What is Kept Fixed for Flexible Spheres For background to this question much recent exciting related things, see this videotaped lecture by Alexander Gaifullin.
Consider a triangulation $K$ of a two-dimensional sphere and consider  maps from the vertices of $K$ to $R^3$. A one-parameter family $\phi_t$ of such maps is called a flexing if the distance $d(\phi_t(v),\phi_t(u))$ is constant whenever $v$ and $u$ are adjacent vertices. A flexing is trivial if it keep the distances between every two vertices. 
We can extend the maps of the vertices linearly to a map from $K$ considered as a geometric simplicial complex to $R^3$. When $\phi (K)$ is an embedding we can consider the solid body $L$ inside it. 
The following fundamental facts are known:
1) (Bricard) If $K$ is the boundary complex of the Octahedron then there are maps of the vertices of $K$ with non-trivial flexes. (However when you extends linearly these maps to $K$ this is no longer an embedding.)
2) (Gluck) based on Alexandrov and Stainitz) A generic map of $K$ to $R^3$ is rigid. 
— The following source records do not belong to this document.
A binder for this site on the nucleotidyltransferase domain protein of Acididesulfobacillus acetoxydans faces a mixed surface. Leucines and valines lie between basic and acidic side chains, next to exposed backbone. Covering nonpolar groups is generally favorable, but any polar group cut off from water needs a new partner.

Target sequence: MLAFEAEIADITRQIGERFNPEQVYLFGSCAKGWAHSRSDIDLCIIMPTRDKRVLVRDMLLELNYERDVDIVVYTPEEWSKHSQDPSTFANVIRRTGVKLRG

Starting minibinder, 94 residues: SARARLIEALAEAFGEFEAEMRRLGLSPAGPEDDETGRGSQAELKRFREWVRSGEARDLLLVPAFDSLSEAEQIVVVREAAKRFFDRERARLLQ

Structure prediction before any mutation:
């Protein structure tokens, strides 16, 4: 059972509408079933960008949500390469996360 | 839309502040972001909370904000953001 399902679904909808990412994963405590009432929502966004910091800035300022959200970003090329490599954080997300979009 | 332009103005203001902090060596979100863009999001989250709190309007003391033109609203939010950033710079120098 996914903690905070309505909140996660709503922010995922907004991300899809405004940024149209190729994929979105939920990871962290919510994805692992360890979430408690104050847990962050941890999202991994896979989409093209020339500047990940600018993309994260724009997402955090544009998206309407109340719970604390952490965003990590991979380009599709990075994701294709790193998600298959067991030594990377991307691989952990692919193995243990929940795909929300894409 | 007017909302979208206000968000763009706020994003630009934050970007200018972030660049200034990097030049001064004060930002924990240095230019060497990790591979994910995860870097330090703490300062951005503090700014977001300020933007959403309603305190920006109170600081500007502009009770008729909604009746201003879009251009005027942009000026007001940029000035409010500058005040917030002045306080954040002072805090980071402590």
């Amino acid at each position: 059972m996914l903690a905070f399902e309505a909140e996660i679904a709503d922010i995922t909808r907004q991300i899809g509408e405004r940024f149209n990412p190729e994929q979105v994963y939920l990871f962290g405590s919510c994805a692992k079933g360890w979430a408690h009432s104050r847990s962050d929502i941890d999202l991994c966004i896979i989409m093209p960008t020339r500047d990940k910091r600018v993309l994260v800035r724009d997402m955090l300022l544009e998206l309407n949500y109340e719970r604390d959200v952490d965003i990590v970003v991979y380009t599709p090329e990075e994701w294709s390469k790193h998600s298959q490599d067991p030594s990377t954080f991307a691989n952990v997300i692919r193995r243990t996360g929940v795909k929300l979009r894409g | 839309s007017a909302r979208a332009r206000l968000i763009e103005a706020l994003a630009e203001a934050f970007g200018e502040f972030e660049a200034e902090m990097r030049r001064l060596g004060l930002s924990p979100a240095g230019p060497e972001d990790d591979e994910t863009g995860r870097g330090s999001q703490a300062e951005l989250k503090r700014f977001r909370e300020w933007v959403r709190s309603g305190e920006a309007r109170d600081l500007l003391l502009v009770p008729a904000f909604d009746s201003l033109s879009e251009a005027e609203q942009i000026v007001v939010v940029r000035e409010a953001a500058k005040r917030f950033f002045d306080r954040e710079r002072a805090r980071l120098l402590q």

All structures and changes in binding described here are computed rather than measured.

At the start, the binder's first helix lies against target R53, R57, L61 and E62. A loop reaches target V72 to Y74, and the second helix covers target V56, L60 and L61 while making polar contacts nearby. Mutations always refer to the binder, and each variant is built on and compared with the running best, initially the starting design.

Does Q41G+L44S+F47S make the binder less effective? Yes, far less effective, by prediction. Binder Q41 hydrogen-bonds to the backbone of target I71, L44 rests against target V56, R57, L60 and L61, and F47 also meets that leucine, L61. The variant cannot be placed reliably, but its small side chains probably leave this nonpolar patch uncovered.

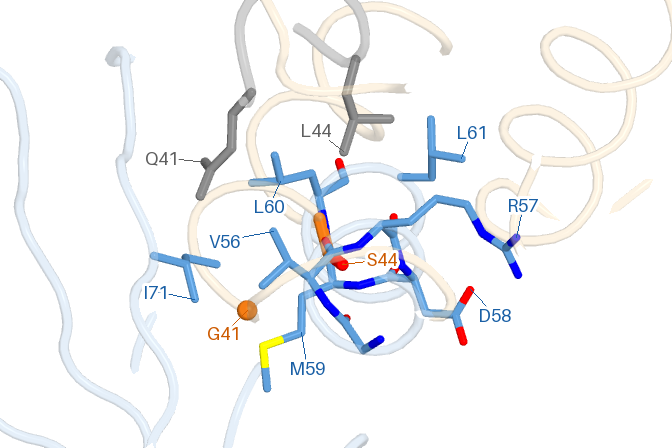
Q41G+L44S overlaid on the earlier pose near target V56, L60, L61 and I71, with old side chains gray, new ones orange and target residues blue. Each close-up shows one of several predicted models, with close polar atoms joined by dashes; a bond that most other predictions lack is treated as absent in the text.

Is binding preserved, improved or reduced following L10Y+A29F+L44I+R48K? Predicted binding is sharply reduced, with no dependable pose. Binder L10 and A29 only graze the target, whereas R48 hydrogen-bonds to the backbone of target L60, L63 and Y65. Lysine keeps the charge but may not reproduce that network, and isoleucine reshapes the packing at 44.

3) (Connelly) There are embedded flexible spheres
4) (Sabitov) The volume of $L$ along a flexing of a sphere is constant for every flexing. (This extends to the case where we don't have an embedding by regarding the volume as a signed sum of volumes of bounded complements of the image of $K$.) 
I would like to know what else might be fixed for flexing of 2-spheres into $R^3$.
Q1: (Perhaps this was asked by Bob Connelly) Are Dehn-invariants fixed for a flexing. In other words, are two embedded spheres along the flexing scissor-congruent?
Q2: Are the eigenvalues of the Laplacian of the (silid 3D-dimensional) body constant along the flexing?
Q3: Are lengths of closed geodesics in $L$ constant for a flexing? 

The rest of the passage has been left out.